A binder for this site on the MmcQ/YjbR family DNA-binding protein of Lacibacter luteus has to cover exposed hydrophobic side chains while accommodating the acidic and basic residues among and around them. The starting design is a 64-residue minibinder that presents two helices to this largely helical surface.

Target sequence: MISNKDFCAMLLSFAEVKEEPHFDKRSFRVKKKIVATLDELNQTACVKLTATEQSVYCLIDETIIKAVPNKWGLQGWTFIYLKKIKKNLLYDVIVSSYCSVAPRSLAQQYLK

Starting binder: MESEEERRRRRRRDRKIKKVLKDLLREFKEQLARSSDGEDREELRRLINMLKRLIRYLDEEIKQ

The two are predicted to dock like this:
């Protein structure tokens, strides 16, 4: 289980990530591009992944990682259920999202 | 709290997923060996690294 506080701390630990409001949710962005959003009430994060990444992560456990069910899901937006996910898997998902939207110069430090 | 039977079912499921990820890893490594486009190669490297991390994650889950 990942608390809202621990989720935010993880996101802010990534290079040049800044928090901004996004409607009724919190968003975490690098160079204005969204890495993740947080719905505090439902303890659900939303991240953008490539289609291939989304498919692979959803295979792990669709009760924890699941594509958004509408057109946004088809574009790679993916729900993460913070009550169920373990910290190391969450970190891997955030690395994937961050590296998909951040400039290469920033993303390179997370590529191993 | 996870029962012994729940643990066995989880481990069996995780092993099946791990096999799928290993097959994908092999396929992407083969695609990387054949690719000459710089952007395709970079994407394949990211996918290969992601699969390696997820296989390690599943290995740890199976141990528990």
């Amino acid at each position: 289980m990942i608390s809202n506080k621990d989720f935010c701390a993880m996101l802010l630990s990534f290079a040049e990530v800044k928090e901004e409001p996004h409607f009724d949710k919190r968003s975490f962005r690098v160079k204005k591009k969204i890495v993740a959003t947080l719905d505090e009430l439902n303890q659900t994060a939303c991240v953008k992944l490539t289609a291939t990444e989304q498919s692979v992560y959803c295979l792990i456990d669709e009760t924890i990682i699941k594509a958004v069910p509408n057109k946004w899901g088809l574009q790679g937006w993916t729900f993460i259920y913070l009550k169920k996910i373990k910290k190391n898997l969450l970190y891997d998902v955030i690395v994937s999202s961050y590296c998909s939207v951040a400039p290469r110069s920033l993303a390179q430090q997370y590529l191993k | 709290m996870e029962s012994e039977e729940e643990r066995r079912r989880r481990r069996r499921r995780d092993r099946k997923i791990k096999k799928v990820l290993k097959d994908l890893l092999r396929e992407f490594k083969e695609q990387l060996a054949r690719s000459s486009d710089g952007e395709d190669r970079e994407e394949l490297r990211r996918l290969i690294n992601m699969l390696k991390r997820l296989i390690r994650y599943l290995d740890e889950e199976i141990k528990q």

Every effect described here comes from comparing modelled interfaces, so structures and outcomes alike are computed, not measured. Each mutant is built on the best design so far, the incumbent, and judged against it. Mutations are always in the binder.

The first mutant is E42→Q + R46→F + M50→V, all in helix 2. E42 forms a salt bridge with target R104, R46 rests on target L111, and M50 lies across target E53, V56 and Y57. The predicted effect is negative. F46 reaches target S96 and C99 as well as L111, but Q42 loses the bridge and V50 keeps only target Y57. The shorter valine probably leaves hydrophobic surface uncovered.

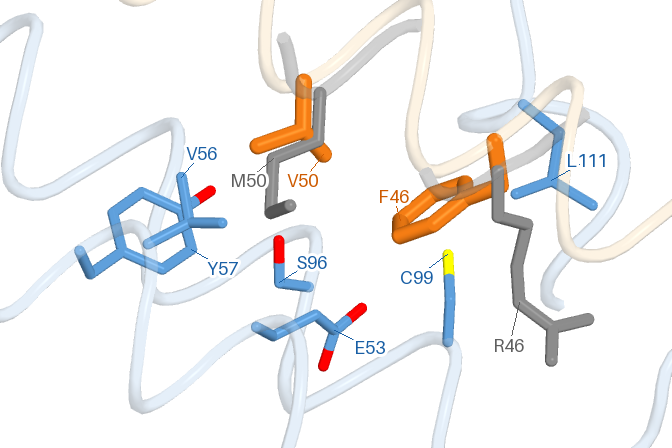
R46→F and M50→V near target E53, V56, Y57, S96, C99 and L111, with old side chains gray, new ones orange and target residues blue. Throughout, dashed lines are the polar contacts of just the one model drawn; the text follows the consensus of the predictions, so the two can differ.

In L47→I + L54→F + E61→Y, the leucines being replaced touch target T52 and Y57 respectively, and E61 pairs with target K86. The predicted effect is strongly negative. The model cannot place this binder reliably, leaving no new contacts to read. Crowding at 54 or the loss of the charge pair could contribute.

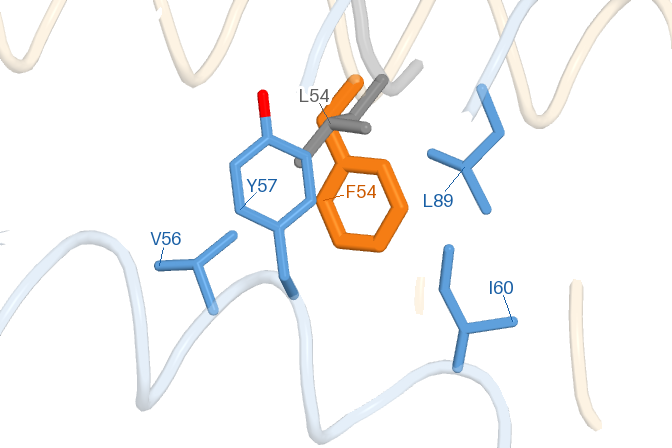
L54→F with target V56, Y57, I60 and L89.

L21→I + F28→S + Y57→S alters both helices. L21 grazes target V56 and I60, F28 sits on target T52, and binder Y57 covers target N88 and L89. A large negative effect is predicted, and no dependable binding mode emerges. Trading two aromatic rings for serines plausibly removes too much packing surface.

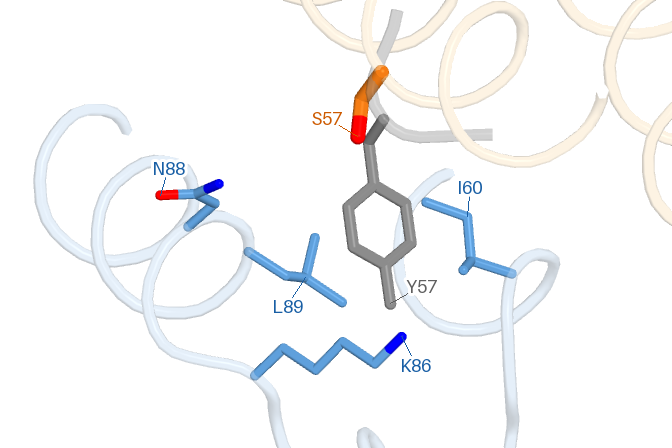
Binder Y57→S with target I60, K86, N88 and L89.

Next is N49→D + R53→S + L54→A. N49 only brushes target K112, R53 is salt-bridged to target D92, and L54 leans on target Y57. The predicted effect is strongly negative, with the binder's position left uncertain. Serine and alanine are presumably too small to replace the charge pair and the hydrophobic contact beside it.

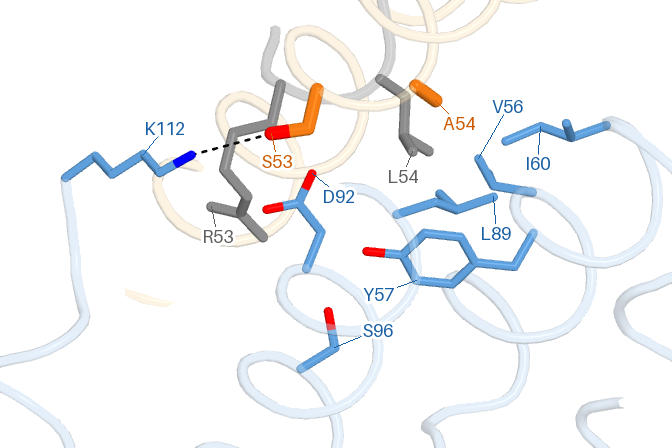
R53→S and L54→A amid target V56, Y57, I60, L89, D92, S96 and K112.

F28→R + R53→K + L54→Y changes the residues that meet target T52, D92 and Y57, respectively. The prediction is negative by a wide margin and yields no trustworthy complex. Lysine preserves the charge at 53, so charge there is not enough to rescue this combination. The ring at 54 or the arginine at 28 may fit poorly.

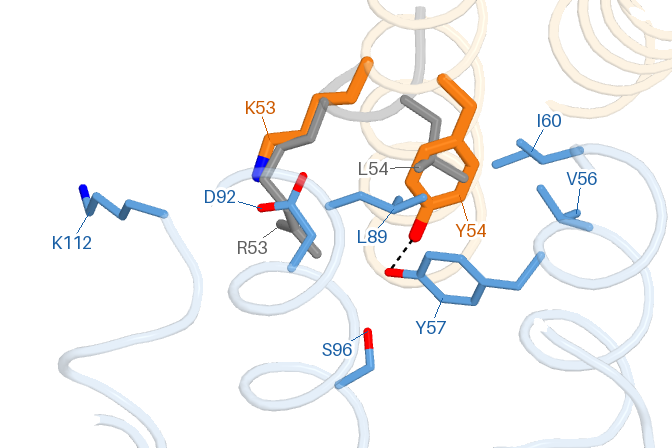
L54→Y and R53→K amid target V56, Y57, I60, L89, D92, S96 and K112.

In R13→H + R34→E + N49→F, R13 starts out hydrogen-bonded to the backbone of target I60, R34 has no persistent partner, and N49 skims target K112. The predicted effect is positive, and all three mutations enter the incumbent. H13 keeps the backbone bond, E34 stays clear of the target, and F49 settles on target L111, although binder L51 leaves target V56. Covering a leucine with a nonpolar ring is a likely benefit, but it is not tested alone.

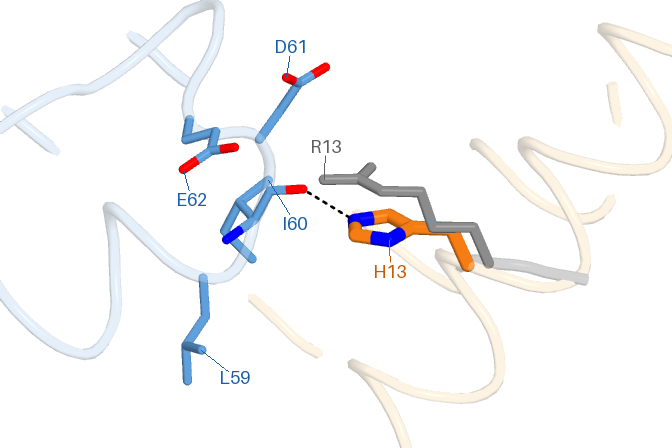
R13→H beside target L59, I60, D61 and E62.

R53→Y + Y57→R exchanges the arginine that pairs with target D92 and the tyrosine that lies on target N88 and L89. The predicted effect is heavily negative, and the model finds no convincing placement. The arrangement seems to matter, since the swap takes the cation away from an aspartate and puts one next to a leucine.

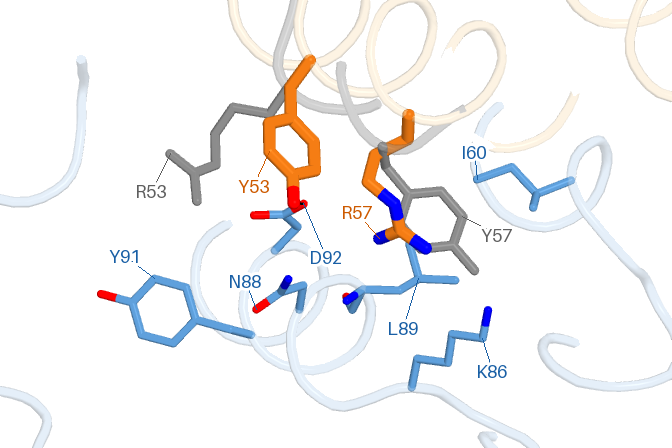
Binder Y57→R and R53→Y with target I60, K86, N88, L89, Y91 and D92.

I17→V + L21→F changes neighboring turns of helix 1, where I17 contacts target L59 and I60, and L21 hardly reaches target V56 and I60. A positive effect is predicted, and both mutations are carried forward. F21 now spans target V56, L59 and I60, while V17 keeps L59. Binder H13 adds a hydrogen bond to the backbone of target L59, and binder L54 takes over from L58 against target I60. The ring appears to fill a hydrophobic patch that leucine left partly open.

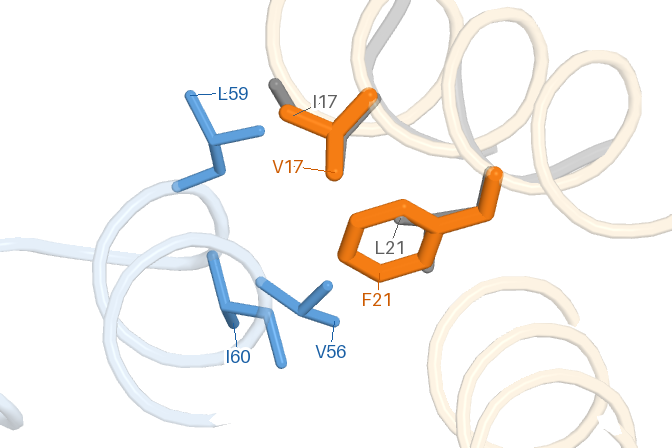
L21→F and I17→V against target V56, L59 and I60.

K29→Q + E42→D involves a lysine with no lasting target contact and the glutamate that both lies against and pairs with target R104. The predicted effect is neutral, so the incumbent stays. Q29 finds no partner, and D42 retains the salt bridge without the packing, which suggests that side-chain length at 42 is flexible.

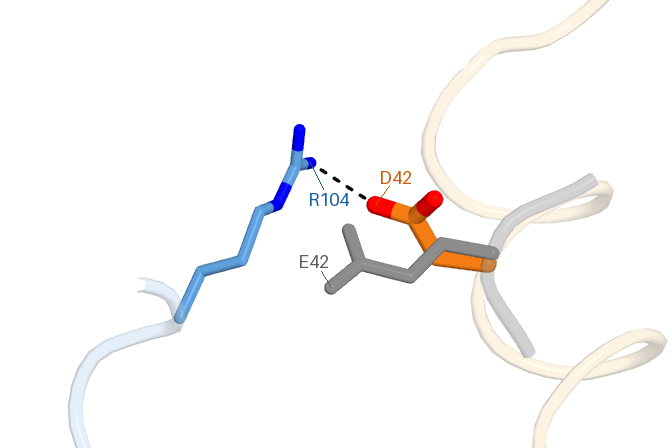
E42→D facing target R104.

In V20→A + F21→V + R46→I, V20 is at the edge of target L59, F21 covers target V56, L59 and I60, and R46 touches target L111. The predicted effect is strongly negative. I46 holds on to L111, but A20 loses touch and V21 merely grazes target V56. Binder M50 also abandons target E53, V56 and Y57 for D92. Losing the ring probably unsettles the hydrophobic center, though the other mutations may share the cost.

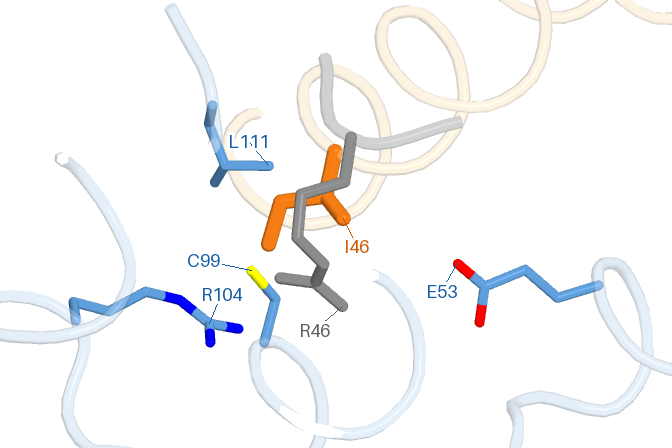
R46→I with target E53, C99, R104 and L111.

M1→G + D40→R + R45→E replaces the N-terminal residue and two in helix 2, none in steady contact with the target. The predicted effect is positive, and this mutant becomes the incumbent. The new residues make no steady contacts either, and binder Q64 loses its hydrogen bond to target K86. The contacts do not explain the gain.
====
What you have to do
Before printing the records again, strip out the pictures; change nothing else.

Your solution
A binder for this site on the MmcQ/YjbR family DNA-binding protein of Lacibacter luteus has to cover exposed hydrophobic side chains while accommodating the acidic and basic residues among and around them. The starting design is a 64-residue minibinder that presents two helices to this largely helical surface.

Target sequence: MISNKDFCAMLLSFAEVKEEPHFDKRSFRVKKKIVATLDELNQTACVKLTATEQSVYCLIDETIIKAVPNKWGLQGWTFIYLKKIKKNLLYDVIVSSYCSVAPRSLAQQYLK

Starting binder: MESEEERRRRRRRDRKIKKVLKDLLREFKEQLARSSDGEDREELRRLINMLKRLIRYLDEEIKQ

The two are predicted to dock like this:
């Protein structure tokens, strides 16, 4: 289980990530591009992944990682259920999202 | 709290997923060996690294 506080701390630990409001949710962005959003009430994060990444992560456990069910899901937006996910898997998902939207110069430090 | 039977079912499921990820890893490594486009190669490297991390994650889950 990942608390809202621990989720935010993880996101802010990534290079040049800044928090901004996004409607009724919190968003975490690098160079204005969204890495993740947080719905505090439902303890659900939303991240953008490539289609291939989304498919692979959803295979792990669709009760924890699941594509958004509408057109946004088809574009790679993916729900993460913070009550169920373990910290190391969450970190891997955030690395994937961050590296998909951040400039290469920033993303390179997370590529191993 | 996870029962012994729940643990066995989880481990069996995780092993099946791990096999799928290993097959994908092999396929992407083969695609990387054949690719000459710089952007395709970079994407394949990211996918290969992601699969390696997820296989390690599943290995740890199976141990528990």
């Amino acid at each position: 289980m990942i608390s809202n506080k621990d989720f935010c701390a993880m996101l802010l630990s990534f290079a040049e990530v800044k928090e901004e409001p996004h409607f009724d949710k919190r968003s975490f962005r690098v160079k204005k591009k969204i890495v993740a959003t947080l719905d505090e009430l439902n303890q659900t994060a939303c991240v953008k992944l490539t289609a291939t990444e989304q498919s692979v992560y959803c295979l792990i456990d669709e009760t924890i990682i699941k594509a958004v069910p509408n057109k946004w899901g088809l574009q790679g937006w993916t729900f993460i259920y913070l009550k169920k996910i373990k910290k190391n898997l969450l970190y891997d998902v955030i690395v994937s999202s961050y590296c998909s939207v951040a400039p290469r110069s920033l993303a390179q430090q997370y590529l191993k | 709290m996870e029962s012994e039977e729940e643990r066995r079912r989880r481990r069996r499921r995780d092993r099946k997923i791990k096999k799928v990820l290993k097959d994908l890893l092999r396929e992407f490594k083969e695609q990387l060996a054949r690719s000459s486009d710089g952007e395709d190669r970079e994407e394949l490297r990211r996918l290969i690294n992601m699969l390696k991390r997820l296989i390690r994650y599943l290995d740890e889950e199976i141990k528990q």

Every effect described here comes from comparing modelled interfaces, so structures and outcomes alike are computed, not measured. Each mutant is built on the best design so far, the incumbent, and judged against it. Mutations are always in the binder.

The first mutant is E42→Q + R46→F + M50→V, all in helix 2. E42 forms a salt bridge with target R104, R46 rests on target L111, and M50 lies across target E53, V56 and Y57. The predicted effect is negative. F46 reaches target S96 and C99 as well as L111, but Q42 loses the bridge and V50 keeps only target Y57. The shorter valine probably leaves hydrophobic surface uncovered.

R46→F and M50→V near target E53, V56, Y57, S96, C99 and L111, with old side chains gray, new ones orange and target residues blue. Throughout, dashed lines are the polar contacts of just the one model drawn; the text follows the consensus of the predictions, so the two can differ.

In L47→I + L54→F + E61→Y, the leucines being replaced touch target T52 and Y57 respectively, and E61 pairs with target K86. The predicted effect is strongly negative. The model cannot place this binder reliably, leaving no new contacts to read. Crowding at 54 or the loss of the charge pair could contribute.

L54→F with target V56, Y57, I60 and L89.

L21→I + F28→S + Y57→S alters both helices. L21 grazes target V56 and I60, F28 sits on target T52, and binder Y57 covers target N88 and L89. A large negative effect is predicted, and no dependable binding mode emerges. Trading two aromatic rings for serines plausibly removes too much packing surface.

Binder Y57→S with target I60, K86, N88 and L89.

Next is N49→D + R53→S + L54→A. N49 only brushes target K112, R53 is salt-bridged to target D92, and L54 leans on target Y57. The predicted effect is strongly negative, with the binder's position left uncertain. Serine and alanine are presumably too small to replace the charge pair and the hydrophobic contact beside it.

R53→S and L54→A amid target V56, Y57, I60, L89, D92, S96 and K112.

F28→R + R53→K + L54→Y changes the residues that meet target T52, D92 and Y57, respectively. The prediction is negative by a wide margin and yields no trustworthy complex. Lysine preserves the charge at 53, so charge there is not enough to rescue this combination. The ring at 54 or the arginine at 28 may fit poorly.

L54→Y and R53→K amid target V56, Y57, I60, L89, D92, S96 and K112.

In R13→H + R34→E + N49→F, R13 starts out hydrogen-bonded to the backbone of target I60, R34 has no persistent partner, and N49 skims target K112. The predicted effect is positive, and all three mutations enter the incumbent. H13 keeps the backbone bond, E34 stays clear of the target, and F49 settles on target L111, although binder L51 leaves target V56. Covering a leucine with a nonpolar ring is a likely benefit, but it is not tested alone.

R13→H beside target L59, I60, D61 and E62.

R53→Y + Y57→R exchanges the arginine that pairs with target D92 and the tyrosine that lies on target N88 and L89. The predicted effect is heavily negative, and the model finds no convincing placement. The arrangement seems to matter, since the swap takes the cation away from an aspartate and puts one next to a leucine.

Binder Y57→R and R53→Y with target I60, K86, N88, L89, Y91 and D92.

I17→V + L21→F changes neighboring turns of helix 1, where I17 contacts target L59 and I60, and L21 hardly reaches target V56 and I60. A positive effect is predicted, and both mutations are carried forward. F21 now spans target V56, L59 and I60, while V17 keeps L59. Binder H13 adds a hydrogen bond to the backbone of target L59, and binder L54 takes over from L58 against target I60. The ring appears to fill a hydrophobic patch that leucine left partly open.

L21→F and I17→V against target V56, L59 and I60.

K29→Q + E42→D involves a lysine with no lasting target contact and the glutamate that both lies against and pairs with target R104. The predicted effect is neutral, so the incumbent stays. Q29 finds no partner, and D42 retains the salt bridge without the packing, which suggests that side-chain length at 42 is flexible.

E42→D facing target R104.

In V20→A + F21→V + R46→I, V20 is at the edge of target L59, F21 covers target V56, L59 and I60, and R46 touches target L111. The predicted effect is strongly negative. I46 holds on to L111, but A20 loses touch and V21 merely grazes target V56. Binder M50 also abandons target E53, V56 and Y57 for D92. Losing the ring probably unsettles the hydrophobic center, though the other mutations may share the cost.

R46→I with target E53, C99, R104 and L111.

M1→G + D40→R + R45→E replaces the N-terminal residue and two in helix 2, none in steady contact with the target. The predicted effect is positive, and this mutant becomes the incumbent. The new residues make no steady contacts either, and binder Q64 loses its hydrogen bond to target K86. The contacts do not explain the gain.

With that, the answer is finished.